Sie sind selbständig & Mutter zugleich. Beschreiben Sie kurz Ihre Situation: arbeiteten Sie auch während der letzten Schwangerschaftsphase / ersten Zeit mit Ihrem Kind ohne nach außen große Einschränkungen erkennen zu lassen? Wie viele Kinder haben Sie, wie alt sind diese heute?

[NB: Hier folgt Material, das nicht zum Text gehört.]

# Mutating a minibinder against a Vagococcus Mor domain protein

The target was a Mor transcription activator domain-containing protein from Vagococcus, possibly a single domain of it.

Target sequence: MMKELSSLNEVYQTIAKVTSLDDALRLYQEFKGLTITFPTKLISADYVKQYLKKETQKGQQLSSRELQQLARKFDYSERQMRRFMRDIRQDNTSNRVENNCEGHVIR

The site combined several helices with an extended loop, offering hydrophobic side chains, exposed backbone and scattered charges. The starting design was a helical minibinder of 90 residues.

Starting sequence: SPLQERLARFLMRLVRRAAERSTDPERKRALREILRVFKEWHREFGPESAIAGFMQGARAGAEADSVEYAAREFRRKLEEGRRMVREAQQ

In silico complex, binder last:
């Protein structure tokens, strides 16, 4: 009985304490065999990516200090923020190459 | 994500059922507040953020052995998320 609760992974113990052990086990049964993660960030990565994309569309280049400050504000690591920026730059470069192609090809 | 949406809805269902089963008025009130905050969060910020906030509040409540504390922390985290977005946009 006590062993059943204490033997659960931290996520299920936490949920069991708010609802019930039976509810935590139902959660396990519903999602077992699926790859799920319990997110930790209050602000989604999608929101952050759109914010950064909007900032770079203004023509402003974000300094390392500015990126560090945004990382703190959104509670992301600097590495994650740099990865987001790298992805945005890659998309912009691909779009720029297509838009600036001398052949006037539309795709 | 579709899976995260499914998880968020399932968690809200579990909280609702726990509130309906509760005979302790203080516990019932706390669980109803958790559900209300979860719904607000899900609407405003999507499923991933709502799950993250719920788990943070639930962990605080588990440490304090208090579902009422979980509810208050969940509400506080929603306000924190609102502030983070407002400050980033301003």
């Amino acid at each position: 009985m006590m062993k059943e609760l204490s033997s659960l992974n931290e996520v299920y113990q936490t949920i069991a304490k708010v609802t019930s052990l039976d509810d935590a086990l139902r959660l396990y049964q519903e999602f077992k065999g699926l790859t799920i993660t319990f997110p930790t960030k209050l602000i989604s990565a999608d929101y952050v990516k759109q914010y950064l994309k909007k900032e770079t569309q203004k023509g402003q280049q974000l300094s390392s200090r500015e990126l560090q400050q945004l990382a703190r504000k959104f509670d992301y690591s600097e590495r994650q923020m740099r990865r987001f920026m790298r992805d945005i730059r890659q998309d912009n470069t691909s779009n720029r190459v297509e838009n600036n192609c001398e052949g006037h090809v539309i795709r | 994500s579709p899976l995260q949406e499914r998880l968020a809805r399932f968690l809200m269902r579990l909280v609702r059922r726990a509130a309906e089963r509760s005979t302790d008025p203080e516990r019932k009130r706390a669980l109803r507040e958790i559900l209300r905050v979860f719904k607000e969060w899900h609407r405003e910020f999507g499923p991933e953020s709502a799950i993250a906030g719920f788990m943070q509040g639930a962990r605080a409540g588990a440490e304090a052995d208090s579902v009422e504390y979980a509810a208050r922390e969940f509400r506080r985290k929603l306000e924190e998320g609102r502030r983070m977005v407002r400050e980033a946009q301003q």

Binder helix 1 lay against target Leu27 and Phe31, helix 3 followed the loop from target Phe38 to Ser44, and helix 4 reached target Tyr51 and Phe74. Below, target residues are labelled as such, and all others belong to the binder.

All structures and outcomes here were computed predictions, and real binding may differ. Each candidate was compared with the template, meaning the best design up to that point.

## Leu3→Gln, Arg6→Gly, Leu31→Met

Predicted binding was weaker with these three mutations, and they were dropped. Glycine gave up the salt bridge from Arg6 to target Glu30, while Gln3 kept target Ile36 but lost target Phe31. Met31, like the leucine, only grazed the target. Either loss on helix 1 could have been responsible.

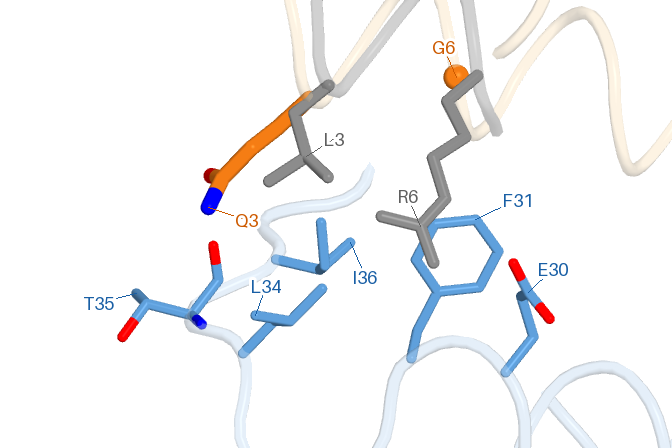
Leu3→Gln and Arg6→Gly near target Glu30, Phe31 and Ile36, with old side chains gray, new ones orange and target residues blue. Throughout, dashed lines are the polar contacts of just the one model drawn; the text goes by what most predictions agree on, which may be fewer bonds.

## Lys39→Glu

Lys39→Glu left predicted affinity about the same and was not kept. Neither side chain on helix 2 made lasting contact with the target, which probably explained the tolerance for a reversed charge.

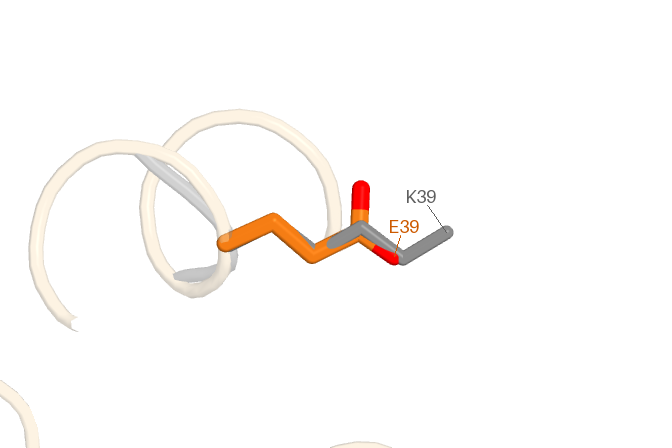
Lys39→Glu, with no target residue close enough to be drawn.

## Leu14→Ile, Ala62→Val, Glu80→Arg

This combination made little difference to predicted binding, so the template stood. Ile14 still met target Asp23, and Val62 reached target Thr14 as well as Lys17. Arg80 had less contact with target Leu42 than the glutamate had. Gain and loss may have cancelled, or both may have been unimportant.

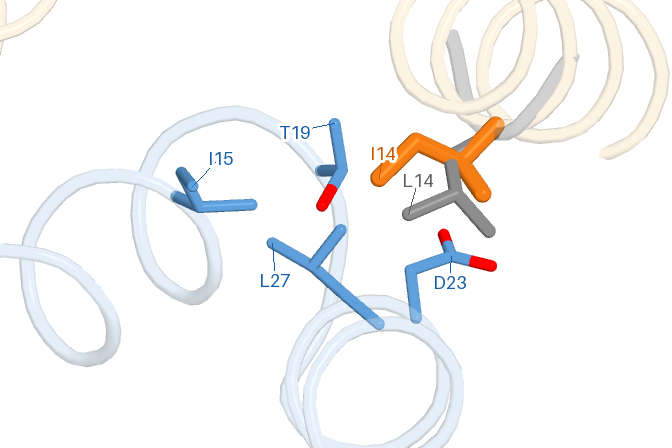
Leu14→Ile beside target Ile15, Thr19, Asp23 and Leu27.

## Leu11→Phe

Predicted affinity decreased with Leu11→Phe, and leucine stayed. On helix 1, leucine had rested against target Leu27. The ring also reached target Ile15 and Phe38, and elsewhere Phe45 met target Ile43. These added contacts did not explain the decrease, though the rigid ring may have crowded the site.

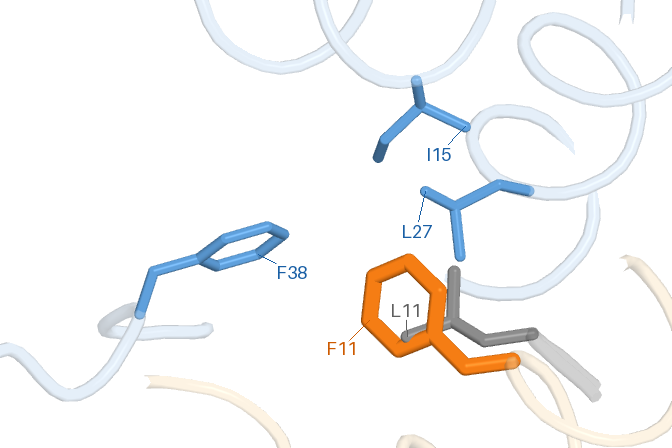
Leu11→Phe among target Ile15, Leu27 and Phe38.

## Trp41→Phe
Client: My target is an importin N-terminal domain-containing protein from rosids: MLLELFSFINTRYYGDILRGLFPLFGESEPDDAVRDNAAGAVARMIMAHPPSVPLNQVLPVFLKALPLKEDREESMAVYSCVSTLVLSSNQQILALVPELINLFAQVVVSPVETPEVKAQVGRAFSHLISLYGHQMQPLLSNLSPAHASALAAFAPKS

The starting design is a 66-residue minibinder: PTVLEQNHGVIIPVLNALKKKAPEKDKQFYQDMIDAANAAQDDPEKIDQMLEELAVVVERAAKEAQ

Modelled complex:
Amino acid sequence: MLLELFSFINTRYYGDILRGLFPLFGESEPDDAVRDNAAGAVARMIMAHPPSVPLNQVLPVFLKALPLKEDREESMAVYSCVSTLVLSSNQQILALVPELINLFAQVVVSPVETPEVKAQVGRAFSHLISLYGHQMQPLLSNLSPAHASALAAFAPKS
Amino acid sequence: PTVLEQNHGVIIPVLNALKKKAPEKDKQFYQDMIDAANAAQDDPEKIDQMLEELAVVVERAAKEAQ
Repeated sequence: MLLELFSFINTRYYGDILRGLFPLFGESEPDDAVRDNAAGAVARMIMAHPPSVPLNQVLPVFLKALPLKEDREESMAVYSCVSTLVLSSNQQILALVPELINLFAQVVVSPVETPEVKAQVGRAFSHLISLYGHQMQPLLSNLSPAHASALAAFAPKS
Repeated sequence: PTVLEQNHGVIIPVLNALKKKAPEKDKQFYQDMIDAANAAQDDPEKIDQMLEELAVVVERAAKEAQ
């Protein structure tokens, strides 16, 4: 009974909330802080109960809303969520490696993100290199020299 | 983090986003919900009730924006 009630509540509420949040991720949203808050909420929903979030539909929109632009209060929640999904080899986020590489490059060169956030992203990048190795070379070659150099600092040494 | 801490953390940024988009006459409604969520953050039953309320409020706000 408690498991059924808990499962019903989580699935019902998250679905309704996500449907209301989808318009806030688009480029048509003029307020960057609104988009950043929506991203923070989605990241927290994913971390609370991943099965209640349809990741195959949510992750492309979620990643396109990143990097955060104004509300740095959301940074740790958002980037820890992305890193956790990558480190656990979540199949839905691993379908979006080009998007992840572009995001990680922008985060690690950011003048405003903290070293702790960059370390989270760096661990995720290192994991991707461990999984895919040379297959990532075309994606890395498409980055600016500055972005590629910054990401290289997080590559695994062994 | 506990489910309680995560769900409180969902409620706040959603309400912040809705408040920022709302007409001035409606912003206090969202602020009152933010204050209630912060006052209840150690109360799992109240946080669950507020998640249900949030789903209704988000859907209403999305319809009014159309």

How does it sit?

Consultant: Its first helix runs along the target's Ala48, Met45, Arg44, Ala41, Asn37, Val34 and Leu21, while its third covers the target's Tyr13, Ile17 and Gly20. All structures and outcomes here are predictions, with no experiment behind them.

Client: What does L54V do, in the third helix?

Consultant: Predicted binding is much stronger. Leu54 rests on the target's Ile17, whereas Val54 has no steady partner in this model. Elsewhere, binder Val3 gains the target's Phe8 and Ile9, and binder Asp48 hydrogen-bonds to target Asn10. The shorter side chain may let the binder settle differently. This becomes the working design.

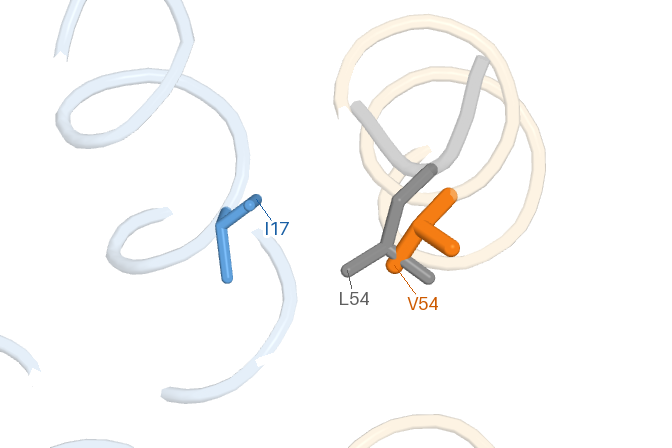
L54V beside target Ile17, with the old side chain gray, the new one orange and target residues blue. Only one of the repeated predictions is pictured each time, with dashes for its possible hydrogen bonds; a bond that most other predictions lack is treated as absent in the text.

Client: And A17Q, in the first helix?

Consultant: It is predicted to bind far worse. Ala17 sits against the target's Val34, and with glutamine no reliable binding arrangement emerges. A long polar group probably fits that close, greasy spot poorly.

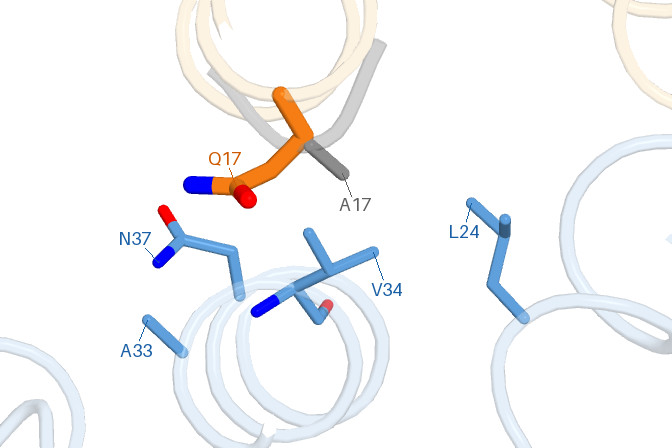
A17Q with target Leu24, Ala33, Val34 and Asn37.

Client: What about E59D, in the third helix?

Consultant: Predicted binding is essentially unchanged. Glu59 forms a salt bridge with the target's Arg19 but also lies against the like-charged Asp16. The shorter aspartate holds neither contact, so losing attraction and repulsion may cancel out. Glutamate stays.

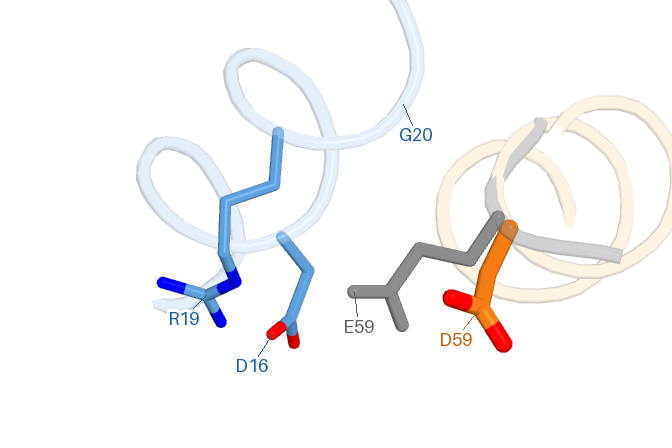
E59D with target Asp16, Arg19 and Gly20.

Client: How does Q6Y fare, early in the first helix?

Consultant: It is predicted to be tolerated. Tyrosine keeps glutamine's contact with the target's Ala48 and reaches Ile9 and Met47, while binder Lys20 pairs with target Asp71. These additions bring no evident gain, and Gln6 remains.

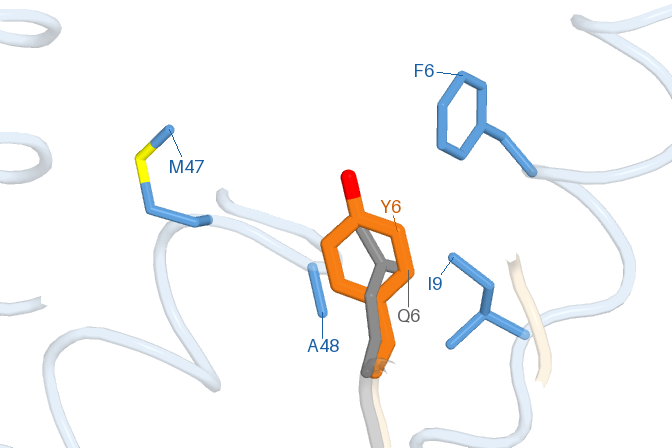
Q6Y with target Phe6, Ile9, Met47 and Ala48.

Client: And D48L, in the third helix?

Ich habe mein Unternehmen fast zeitgleich mit meiner 1. Schwangerschaft vor 3 Jahren gegründet. Natürlich war das eine sehr harte Zeit, da ein Geschäftsaufbau in dieser Zeit (einerseits Wirtschaftskrise und andererseits Schwangerschaft) sehr hart war. Ich musste mehr oder weniger bis in den Kreißsaal arbeiten. Ausfälle konnte ich mir einfach keine leisten und so machte ich auch bis zuletzt Kundentermine, was in den letzten Wochen doch sehr beschwerlich war.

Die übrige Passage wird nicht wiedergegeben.